According to newspaper archives, the Ron-Mar Tower Apartments — featuring units with up to five rooms — opened Oct. 15, 1951. The report said the remodeling of the building cost about $150,000 and was paid for by new owner Harry Berke, a Chattanooga attorney.
Records show the building had previously been the city's No. 6 Fire Hall since it was built in 1908, according to Sam Hall, curator of ChattanoogaHistory.com. The accompanying photo is part of a collection of EPB images at ChattanoogaHistory.com, a website devoted to preserving historic photos of the city.
The Chattanooga News-Free Press reported in a business page blurb in 1951 that the apartment "tower" would include 36 apartment units.
Newspaper ads billed the apartments as "all-electric" units at a time when electric home heating was just gaining popularity in Chattanooga. Between 1945 and 1953, the number of homes heating with electricity in Chattanooga jumped from 75 to more than 15,000, according to news reports.
ChattanoogaHistory.com
Launched by history enthusiast Sam Hall in 2014, ChattanoogaHistory.com is maintained to present historical images in the highest resolution available. If you have photo negatives, glass plate negatives or original nondigital prints taken in the Chattanooga area, contact Sam Hall for information on how they may qualify to be digitized and preserved at no charge.

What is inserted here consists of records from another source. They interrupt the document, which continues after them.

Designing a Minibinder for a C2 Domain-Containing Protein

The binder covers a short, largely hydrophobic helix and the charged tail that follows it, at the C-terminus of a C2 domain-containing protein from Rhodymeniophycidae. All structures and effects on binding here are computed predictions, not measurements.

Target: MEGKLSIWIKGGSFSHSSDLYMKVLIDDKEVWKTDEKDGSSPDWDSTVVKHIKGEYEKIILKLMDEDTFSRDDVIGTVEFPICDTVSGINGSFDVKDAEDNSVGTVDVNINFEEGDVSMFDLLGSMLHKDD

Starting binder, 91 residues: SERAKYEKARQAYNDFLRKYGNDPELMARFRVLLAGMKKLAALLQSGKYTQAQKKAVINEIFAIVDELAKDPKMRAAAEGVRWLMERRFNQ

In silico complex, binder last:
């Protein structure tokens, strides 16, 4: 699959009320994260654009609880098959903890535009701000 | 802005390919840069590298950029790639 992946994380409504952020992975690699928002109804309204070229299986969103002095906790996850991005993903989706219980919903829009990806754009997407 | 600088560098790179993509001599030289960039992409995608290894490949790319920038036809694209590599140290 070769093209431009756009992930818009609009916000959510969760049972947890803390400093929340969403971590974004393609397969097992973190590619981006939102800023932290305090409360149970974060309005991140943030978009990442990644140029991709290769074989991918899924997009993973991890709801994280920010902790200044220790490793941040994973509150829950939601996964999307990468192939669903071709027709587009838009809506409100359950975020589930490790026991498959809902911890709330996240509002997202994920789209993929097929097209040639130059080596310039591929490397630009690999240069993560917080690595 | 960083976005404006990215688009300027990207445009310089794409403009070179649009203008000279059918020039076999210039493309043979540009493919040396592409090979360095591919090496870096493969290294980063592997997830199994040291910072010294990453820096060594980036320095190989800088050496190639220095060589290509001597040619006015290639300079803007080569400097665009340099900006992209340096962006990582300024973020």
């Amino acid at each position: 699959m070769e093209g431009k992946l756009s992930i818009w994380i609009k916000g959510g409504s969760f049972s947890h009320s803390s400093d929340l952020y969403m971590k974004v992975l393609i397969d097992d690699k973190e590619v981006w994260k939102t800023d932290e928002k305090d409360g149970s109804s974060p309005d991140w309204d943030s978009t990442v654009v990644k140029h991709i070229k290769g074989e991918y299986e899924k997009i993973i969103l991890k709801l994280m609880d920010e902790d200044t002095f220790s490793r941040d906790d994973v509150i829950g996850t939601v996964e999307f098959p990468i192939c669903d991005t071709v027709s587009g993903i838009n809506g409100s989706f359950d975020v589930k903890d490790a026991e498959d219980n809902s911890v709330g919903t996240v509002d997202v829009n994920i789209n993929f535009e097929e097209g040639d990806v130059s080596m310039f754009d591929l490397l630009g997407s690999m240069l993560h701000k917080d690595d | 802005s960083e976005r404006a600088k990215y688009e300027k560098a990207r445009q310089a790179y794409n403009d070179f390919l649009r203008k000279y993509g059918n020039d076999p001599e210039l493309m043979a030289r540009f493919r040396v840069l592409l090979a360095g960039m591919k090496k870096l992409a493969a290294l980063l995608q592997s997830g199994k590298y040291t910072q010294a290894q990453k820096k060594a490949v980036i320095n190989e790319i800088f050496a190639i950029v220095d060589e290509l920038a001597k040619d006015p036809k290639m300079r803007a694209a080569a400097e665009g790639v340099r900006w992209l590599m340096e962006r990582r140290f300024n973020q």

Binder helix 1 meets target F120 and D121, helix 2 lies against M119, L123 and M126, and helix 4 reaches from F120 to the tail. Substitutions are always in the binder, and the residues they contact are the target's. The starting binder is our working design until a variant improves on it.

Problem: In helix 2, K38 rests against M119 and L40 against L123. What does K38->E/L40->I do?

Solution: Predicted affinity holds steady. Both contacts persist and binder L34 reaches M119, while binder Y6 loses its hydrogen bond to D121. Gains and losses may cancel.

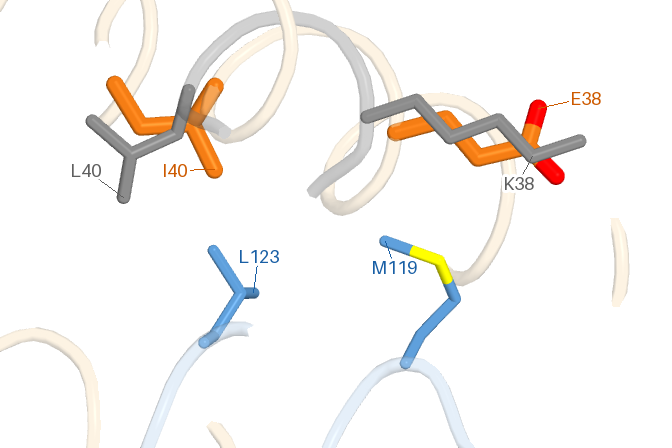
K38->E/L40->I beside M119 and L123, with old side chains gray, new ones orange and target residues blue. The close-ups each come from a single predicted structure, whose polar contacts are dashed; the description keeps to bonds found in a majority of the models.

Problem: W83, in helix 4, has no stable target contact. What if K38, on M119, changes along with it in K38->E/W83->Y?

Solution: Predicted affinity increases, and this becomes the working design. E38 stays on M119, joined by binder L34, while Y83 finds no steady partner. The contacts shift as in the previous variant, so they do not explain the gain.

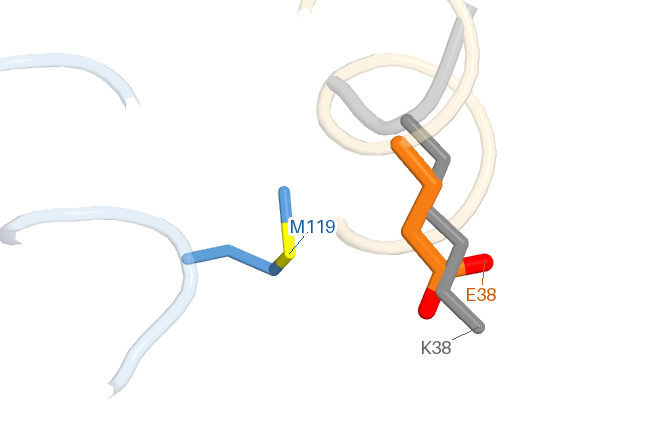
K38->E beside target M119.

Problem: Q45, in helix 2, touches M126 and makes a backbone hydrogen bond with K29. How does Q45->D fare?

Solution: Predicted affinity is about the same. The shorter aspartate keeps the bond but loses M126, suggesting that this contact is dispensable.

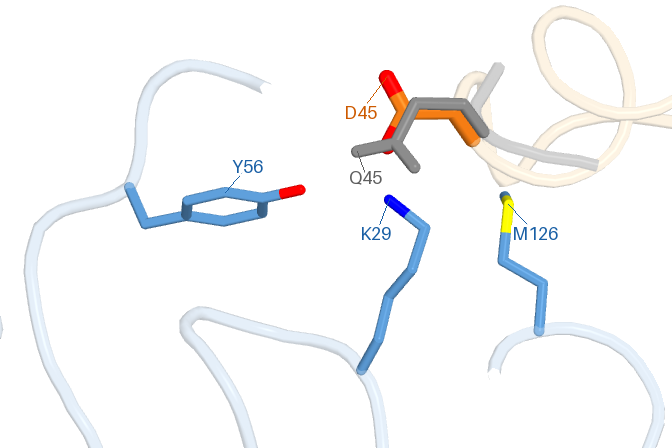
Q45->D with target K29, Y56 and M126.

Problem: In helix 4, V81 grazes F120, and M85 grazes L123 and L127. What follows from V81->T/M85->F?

Late in the 1950s, classified ads indicated that rent in the Ron-Mar building, which featured one and two-bedroom units, started at about $45 a month.
In 1959, Burke sold the tower to the Chattanooga Housing Authority for $155,000, according to a press report. The building was later demolished as part of an urban renewal project that lowered the crest of Cameron Hill.
In the 19th century and part of the 20th century, Cameron Hill was one of Chattanooga's most stylish neighborhoods, and its transformation in the 1950s was somewhat controversial. The hill was recontoured to make room for urban renewal and freeway construction.